> Task item
Find the line that contains "Reply: Predicted affinity is" in the entries below. Output it and each later line exactly, and nothing else.

> Data
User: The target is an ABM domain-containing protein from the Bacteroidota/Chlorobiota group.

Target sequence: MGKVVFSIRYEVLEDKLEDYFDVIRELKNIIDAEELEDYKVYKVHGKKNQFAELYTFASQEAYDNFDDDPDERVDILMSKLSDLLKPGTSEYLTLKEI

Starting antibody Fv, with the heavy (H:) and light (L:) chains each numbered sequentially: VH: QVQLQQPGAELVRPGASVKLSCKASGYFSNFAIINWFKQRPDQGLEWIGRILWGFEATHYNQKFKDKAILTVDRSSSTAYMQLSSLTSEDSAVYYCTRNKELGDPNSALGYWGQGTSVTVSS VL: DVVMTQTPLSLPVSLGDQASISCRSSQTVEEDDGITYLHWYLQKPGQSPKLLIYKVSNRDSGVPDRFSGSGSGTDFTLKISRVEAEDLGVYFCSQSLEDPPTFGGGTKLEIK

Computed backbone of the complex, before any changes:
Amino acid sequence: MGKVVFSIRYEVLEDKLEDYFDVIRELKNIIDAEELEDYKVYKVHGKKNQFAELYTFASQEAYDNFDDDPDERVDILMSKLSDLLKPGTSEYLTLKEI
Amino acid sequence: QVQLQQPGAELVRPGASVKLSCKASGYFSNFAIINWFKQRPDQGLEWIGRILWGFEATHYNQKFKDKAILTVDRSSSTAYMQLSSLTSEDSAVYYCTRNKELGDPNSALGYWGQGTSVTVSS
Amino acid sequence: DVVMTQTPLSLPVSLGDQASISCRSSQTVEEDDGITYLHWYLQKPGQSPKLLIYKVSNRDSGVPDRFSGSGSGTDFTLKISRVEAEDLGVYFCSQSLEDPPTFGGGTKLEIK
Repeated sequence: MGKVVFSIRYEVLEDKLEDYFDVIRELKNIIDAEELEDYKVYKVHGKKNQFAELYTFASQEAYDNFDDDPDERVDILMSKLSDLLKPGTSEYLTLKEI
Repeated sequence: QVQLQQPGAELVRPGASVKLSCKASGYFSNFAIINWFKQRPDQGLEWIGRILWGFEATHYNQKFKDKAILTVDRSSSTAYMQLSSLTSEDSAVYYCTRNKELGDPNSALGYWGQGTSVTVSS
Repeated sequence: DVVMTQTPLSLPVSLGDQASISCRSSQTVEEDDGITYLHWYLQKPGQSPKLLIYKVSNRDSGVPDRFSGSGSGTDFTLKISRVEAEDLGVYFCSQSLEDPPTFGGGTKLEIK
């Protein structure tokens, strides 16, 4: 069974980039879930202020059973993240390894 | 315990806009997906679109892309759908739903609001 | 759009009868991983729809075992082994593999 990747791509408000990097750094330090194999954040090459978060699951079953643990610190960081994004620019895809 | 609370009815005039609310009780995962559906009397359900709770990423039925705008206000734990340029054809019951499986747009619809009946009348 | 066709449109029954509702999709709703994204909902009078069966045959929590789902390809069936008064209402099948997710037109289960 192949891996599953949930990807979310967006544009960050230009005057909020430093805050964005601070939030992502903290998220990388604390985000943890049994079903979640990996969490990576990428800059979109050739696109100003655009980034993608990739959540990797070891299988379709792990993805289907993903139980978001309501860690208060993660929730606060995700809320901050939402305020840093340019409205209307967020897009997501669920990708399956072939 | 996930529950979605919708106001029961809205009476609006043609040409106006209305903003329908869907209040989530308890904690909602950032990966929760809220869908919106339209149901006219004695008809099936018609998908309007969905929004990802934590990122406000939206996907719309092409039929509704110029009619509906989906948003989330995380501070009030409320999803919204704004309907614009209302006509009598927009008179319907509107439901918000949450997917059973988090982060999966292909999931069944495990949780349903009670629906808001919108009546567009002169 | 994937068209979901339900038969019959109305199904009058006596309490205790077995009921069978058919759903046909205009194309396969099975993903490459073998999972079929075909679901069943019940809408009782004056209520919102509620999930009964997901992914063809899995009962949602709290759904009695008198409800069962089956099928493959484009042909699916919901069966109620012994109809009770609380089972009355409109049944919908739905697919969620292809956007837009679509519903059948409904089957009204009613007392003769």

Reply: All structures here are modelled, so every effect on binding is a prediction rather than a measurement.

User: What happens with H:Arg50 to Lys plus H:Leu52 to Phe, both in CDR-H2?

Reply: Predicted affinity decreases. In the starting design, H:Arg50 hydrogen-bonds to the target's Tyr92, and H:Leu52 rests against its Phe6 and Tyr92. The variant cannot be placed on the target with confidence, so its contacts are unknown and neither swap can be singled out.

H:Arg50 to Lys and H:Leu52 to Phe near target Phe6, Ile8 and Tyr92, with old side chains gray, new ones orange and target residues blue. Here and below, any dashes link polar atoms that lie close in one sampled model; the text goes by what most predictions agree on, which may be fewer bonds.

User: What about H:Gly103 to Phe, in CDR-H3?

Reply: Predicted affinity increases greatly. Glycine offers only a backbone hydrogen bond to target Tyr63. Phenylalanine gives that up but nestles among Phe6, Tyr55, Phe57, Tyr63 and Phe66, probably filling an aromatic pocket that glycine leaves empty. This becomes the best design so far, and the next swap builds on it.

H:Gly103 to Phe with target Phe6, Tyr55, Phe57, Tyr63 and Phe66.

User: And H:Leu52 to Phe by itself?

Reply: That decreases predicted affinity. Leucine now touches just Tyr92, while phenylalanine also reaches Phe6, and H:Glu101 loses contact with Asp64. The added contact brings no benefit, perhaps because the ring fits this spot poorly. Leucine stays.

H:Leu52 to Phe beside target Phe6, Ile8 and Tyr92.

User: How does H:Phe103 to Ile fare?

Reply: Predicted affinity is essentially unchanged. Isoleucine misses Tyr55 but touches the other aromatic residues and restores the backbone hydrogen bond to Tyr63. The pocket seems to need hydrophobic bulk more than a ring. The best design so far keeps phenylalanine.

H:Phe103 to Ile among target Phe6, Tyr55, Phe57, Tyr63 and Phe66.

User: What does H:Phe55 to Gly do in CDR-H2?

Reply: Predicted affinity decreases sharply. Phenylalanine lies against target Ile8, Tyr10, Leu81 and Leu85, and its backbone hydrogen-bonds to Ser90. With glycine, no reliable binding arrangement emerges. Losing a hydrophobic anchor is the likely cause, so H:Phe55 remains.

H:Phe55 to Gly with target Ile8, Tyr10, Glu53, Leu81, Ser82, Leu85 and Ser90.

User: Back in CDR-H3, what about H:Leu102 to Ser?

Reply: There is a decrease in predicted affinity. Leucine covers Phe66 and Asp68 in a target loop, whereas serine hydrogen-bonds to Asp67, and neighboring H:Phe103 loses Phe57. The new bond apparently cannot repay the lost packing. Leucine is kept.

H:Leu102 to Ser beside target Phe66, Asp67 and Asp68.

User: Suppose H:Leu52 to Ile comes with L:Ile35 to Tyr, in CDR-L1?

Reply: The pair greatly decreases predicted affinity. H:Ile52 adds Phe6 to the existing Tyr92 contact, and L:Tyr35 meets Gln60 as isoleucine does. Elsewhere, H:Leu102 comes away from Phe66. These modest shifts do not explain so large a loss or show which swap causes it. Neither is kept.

> Response
Reply: Predicted affinity is essentially unchanged. Isoleucine misses Tyr55 but touches the other aromatic residues and restores the backbone hydrogen bond to Tyr63. The pocket seems to need hydrophobic bulk more than a ring. The best design so far keeps phenylalanine.

H:Phe103 to Ile among target Phe6, Tyr55, Phe57, Tyr63 and Phe66.

User: What does H:Phe55 to Gly do in CDR-H2?

Reply: Predicted affinity decreases sharply. Phenylalanine lies against target Ile8, Tyr10, Leu81 and Leu85, and its backbone hydrogen-bonds to Ser90. With glycine, no reliable binding arrangement emerges. Losing a hydrophobic anchor is the likely cause, so H:Phe55 remains.

H:Phe55 to Gly with target Ile8, Tyr10, Glu53, Leu81, Ser82, Leu85 and Ser90.

User: Back in CDR-H3, what about H:Leu102 to Ser?

Reply: There is a decrease in predicted affinity. Leucine covers Phe66 and Asp68 in a target loop, whereas serine hydrogen-bonds to Asp67, and neighboring H:Phe103 loses Phe57. The new bond apparently cannot repay the lost packing. Leucine is kept.

H:Leu102 to Ser beside target Phe66, Asp67 and Asp68.

User: Suppose H:Leu52 to Ile comes with L:Ile35 to Tyr, in CDR-L1?

Reply: The pair greatly decreases predicted affinity. H:Ile52 adds Phe6 to the existing Tyr92 contact, and L:Tyr35 meets Gln60 as isoleucine does. Elsewhere, H:Leu102 comes away from Phe66. These modest shifts do not explain so large a loss or show which swap causes it. Neither is kept.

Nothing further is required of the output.